As Brennan Manning prays in Abba’s Child, “Today on planet Earth, may you experience the wonder and beauty of yourself as Abba’s Child and temple of the Holy Spirit through Jesus Christ our Lord.”

We are blessed by God to be a blessing to others

The word genesis has to do with the beginning. It has to do with origin.

The book of Genesis tells the story of two beginnings.  It tells the story of God’s creation of the world, and it tells the story of the beginning of God’s relationship with people. 

The reason why the book of Genesis includes two distinct beginnings is because of sin.  God made a world that was tremendously good, but sin corrupted the good that God had created.  Nevertheless, God was not to be deterred by sin, so God made a second beginning.  God reached out to a particular person, Abram, and to his descendants, and through them to the whole world.

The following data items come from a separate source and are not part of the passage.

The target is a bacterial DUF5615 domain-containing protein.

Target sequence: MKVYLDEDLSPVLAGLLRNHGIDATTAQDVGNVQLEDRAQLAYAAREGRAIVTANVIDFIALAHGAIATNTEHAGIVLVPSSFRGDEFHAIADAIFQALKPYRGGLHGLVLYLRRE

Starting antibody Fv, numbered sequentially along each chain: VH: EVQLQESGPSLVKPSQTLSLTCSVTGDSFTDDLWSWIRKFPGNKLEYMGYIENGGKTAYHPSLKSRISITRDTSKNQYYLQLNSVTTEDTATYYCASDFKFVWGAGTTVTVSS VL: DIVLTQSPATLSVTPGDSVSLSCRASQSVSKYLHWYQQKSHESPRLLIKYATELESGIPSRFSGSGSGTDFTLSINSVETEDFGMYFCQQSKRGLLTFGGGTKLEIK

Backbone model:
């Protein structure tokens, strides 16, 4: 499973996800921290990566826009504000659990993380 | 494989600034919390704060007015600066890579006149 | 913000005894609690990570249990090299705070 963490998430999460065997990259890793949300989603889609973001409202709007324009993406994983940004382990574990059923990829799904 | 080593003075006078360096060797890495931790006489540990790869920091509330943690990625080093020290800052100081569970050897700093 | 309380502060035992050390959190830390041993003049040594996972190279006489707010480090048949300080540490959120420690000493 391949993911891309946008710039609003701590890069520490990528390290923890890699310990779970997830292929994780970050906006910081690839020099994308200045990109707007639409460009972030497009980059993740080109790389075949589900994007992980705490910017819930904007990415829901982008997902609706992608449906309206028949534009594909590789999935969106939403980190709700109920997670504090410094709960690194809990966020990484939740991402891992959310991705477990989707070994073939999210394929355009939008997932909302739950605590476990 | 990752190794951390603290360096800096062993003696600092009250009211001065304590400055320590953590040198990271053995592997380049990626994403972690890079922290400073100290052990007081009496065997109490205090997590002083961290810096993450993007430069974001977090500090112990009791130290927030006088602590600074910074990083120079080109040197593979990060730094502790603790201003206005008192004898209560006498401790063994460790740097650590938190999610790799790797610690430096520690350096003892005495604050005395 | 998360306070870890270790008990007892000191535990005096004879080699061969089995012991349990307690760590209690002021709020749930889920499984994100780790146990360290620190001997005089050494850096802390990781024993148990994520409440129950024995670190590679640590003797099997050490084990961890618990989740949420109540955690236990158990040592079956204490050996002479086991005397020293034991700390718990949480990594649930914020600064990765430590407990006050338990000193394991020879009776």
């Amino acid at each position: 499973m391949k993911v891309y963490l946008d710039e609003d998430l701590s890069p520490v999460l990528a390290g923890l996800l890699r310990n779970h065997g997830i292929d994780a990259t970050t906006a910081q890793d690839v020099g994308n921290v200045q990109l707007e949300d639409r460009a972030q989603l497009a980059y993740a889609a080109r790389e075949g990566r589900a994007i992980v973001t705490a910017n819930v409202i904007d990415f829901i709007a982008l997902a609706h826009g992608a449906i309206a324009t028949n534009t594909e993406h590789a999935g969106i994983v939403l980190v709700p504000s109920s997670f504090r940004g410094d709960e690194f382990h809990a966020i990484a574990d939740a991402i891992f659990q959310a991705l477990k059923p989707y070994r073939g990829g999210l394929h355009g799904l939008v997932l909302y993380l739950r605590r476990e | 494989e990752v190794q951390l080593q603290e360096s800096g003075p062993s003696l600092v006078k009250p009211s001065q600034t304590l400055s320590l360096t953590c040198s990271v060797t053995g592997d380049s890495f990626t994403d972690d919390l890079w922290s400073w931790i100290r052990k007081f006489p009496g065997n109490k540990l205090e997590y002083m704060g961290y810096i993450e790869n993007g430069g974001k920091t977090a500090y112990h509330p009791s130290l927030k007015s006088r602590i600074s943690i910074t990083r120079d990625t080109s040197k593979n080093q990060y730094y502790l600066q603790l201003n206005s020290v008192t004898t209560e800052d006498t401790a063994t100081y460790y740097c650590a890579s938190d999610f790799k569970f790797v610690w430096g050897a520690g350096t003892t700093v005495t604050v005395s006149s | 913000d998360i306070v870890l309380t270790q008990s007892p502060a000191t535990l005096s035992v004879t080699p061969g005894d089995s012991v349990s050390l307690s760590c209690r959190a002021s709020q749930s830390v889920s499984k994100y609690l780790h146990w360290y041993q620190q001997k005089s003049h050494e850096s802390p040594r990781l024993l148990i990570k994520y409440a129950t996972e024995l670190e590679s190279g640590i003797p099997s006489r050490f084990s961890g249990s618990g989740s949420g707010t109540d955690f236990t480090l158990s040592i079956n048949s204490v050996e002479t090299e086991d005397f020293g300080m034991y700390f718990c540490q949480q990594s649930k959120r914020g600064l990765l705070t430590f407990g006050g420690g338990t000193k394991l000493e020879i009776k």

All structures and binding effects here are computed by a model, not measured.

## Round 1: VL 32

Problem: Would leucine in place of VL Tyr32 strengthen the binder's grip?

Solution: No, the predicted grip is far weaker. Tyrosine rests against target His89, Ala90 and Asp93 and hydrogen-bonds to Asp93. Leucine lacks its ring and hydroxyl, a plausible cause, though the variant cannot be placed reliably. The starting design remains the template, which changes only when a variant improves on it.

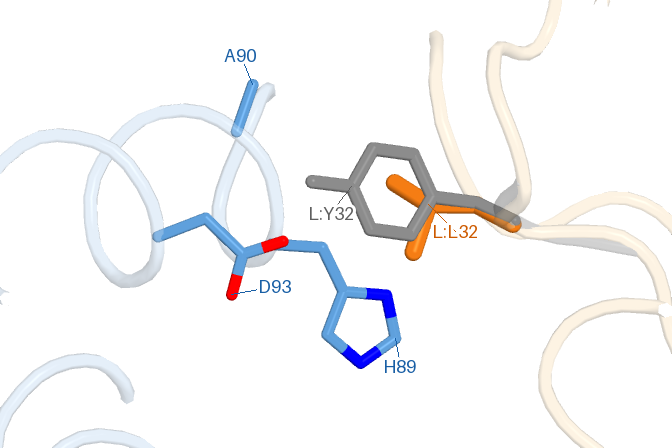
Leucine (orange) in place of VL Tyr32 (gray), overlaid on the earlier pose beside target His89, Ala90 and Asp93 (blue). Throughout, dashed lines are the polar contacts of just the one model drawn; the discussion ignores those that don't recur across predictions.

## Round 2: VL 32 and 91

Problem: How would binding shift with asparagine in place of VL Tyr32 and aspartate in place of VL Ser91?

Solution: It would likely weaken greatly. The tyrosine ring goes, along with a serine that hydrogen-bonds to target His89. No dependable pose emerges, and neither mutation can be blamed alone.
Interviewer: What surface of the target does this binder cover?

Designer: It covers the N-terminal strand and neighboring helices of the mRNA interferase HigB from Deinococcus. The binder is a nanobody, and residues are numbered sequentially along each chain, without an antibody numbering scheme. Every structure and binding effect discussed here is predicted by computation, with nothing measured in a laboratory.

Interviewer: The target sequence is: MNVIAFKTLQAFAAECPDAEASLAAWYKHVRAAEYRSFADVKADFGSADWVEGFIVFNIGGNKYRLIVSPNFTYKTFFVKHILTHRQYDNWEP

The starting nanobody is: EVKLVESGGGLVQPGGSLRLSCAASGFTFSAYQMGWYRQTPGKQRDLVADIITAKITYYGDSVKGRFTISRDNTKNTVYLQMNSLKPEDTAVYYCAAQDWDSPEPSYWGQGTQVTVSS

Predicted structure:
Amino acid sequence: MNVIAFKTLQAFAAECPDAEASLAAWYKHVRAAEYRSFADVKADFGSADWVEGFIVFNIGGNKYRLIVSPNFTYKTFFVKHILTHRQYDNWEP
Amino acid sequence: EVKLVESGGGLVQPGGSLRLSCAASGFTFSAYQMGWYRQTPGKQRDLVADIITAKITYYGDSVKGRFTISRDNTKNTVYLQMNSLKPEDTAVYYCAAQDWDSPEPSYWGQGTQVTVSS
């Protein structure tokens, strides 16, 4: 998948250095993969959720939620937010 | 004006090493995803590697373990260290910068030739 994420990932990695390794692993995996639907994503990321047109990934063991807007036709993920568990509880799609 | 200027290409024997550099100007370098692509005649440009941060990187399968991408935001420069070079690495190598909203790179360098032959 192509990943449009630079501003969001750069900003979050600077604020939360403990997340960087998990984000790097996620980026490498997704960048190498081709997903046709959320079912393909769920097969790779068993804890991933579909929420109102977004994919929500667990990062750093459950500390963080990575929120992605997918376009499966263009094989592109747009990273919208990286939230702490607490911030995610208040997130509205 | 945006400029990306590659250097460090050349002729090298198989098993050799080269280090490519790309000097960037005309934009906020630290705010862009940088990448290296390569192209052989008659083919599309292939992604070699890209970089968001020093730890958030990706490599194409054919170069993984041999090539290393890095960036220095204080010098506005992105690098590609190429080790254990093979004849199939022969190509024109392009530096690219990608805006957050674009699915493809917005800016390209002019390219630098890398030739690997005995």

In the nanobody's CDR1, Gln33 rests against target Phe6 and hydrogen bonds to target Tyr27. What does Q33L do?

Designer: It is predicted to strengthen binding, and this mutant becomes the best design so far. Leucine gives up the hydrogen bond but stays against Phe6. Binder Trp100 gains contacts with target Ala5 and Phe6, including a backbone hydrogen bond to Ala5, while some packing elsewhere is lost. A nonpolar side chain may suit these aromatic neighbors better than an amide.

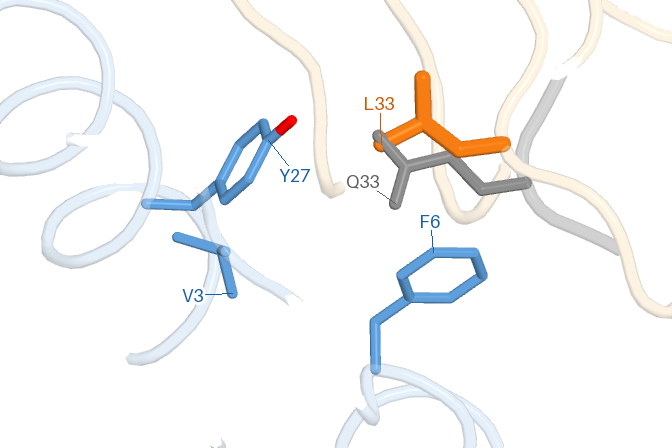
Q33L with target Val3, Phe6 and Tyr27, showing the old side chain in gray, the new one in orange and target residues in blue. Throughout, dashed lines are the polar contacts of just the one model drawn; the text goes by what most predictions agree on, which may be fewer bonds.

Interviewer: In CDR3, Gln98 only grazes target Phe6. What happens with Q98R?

On New Year’s Day, 1929, the University of California (my alma mater) was playing Georgia Tech in the Rose Bowl.  Shortly before half time, a Cal player named Roy Riegels recovered a Georgia Tech fumble and ran with it 65 yards toward the wrong end zone before his own teammate caught up with him and tackled him just short of the goal line.  Cal was not able to move the ball, and their fourth down punt was blocked in the end zone for a two-point safety (which turned out to be the ultimate margin of victory for Georgia Tech).  Riegels felt horrible about letting his team down.  He did not want to leave the locker room when the teams returned to the field for the third quarter.  When Coach Nibbs Price told Riegels that he would be starting the second half, he said, “Coach, I can’t do it.  I’ve ruined you.  I’ve ruined the University of California.  I’ve ruined myself.  I couldn’t face that crowd in the stadium to save my life.”  Coach Price put his hand on Riegels’ shoulder and said to him, “Roy, get up and go on back; the game is only half over.” 

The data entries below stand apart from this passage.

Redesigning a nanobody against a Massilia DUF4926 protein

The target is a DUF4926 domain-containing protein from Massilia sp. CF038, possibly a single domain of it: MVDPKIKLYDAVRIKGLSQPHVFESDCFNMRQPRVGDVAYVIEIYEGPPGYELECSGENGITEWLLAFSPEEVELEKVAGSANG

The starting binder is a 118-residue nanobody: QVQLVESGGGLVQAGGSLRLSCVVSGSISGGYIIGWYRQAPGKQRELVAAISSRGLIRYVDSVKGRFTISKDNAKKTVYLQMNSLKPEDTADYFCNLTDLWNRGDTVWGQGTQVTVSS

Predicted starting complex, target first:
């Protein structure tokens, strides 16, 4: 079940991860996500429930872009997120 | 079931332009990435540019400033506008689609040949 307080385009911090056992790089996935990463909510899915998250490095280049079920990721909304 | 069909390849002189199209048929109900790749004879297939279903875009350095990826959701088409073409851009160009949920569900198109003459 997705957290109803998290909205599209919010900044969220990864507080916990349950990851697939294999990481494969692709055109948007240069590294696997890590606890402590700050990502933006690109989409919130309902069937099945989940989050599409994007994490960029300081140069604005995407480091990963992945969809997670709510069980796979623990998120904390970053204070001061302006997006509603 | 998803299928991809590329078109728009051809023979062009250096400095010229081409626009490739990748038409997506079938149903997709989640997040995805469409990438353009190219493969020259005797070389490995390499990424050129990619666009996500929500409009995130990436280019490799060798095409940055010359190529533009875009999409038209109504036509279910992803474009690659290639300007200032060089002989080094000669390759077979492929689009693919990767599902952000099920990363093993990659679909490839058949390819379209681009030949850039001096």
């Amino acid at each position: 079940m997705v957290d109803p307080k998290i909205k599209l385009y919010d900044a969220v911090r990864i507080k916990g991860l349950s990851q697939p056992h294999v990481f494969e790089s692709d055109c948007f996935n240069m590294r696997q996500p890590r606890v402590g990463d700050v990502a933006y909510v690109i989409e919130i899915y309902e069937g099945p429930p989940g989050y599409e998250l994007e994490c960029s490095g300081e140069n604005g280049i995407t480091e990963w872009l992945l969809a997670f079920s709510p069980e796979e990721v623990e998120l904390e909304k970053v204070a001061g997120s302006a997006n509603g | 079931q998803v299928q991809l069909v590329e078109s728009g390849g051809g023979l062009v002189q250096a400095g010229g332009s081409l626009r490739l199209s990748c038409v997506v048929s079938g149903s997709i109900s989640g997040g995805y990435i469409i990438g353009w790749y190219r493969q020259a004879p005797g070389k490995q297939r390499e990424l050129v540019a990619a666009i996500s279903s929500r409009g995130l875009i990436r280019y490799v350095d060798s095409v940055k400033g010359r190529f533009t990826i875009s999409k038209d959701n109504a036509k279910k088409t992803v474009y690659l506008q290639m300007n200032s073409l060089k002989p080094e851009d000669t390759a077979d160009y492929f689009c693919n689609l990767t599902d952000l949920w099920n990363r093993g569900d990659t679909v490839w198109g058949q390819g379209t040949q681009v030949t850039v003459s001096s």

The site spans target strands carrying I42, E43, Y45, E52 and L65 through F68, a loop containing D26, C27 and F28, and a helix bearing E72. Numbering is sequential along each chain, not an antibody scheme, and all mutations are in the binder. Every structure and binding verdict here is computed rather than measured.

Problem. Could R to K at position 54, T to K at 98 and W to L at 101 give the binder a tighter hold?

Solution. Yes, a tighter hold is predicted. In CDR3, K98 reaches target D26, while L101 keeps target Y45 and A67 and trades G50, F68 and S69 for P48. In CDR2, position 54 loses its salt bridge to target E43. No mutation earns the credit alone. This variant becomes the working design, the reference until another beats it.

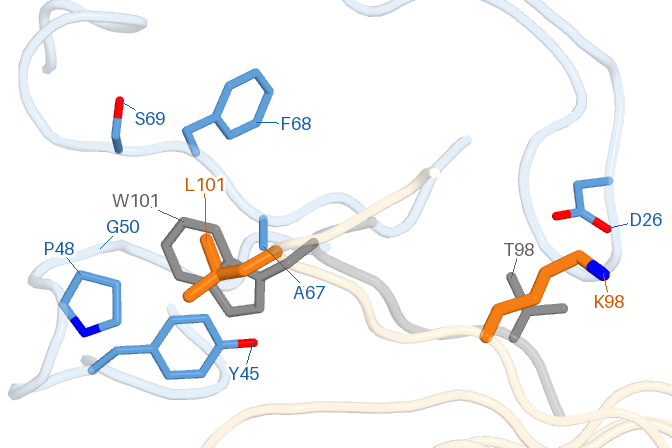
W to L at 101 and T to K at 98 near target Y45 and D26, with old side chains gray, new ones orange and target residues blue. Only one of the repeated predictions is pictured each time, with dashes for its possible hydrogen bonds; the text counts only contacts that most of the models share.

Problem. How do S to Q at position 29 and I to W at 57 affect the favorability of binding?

Haddon Robinson remarks, “When I think of this story, I think ‘What a coach!’  And then I think about all the big mistakes I’ve made in life and how God is willing to forgive me and let me try again.  I take the ball and run in the wrong direction.  I stumble and fall and am so ashamed of myself that I never want to show my face again.  But God comes to me in the person of his son Jesus Christ, and he says, ‘Get up and go on back; the game is only half over.’  That is the gospel of the second chance.  Of the third chance.  Of the hundredth chance.  And when I think of that, I have to say, ‘What a God!’”

Though humanity’s sin had corrupted God’s good creation, God’s goodness was not to be deterred.  God arranged for a new beginning by reaching out to a particular person named Abram, with the expressed purpose of blessing the whole world through Abram and his descendants.  When God reached out to Abram in Genesis 12:1-3, God said to Abram, “I will bless you, and make your name great, so that you will be a blessing… and in you all the families of the earth shall be blessed.” 

As God did with Abram, God’s intent is to pour his goodness into us so that God’s goodness can seep out of us to others.  Therefore, our purpose in life is to take in God’s goodness and share God’s goodness with others.

In Wellsprings of Wisdom, Ralph L. Woods writes, “An ambitious farmer, unhappy about the yield of his crops, heard of a highly recommended new seed corn.  He bought some and produced a crop that was so abundant his astonished neighbors asked him to sell them a portion of the new seed.  But the farmer, afraid that he would lose a profitable competitive advantage, refused.  The second year, the new crop did not produce as good a crop, and when the third-year crop was still worse, it dawned upon the farmer that his prize corn was being pollinated by the inferior grade corn from his neighbors’ fields.”  If he had taken to heart that he had been blessed to be a blessing to others, everyone’s crops would have excelled.  But when he refused to be a blessing to others, everyone’s crops suffered.

As God revealed to Abram, and as God revealed through Abram, we are blessed by God and we are to be a blessing to others.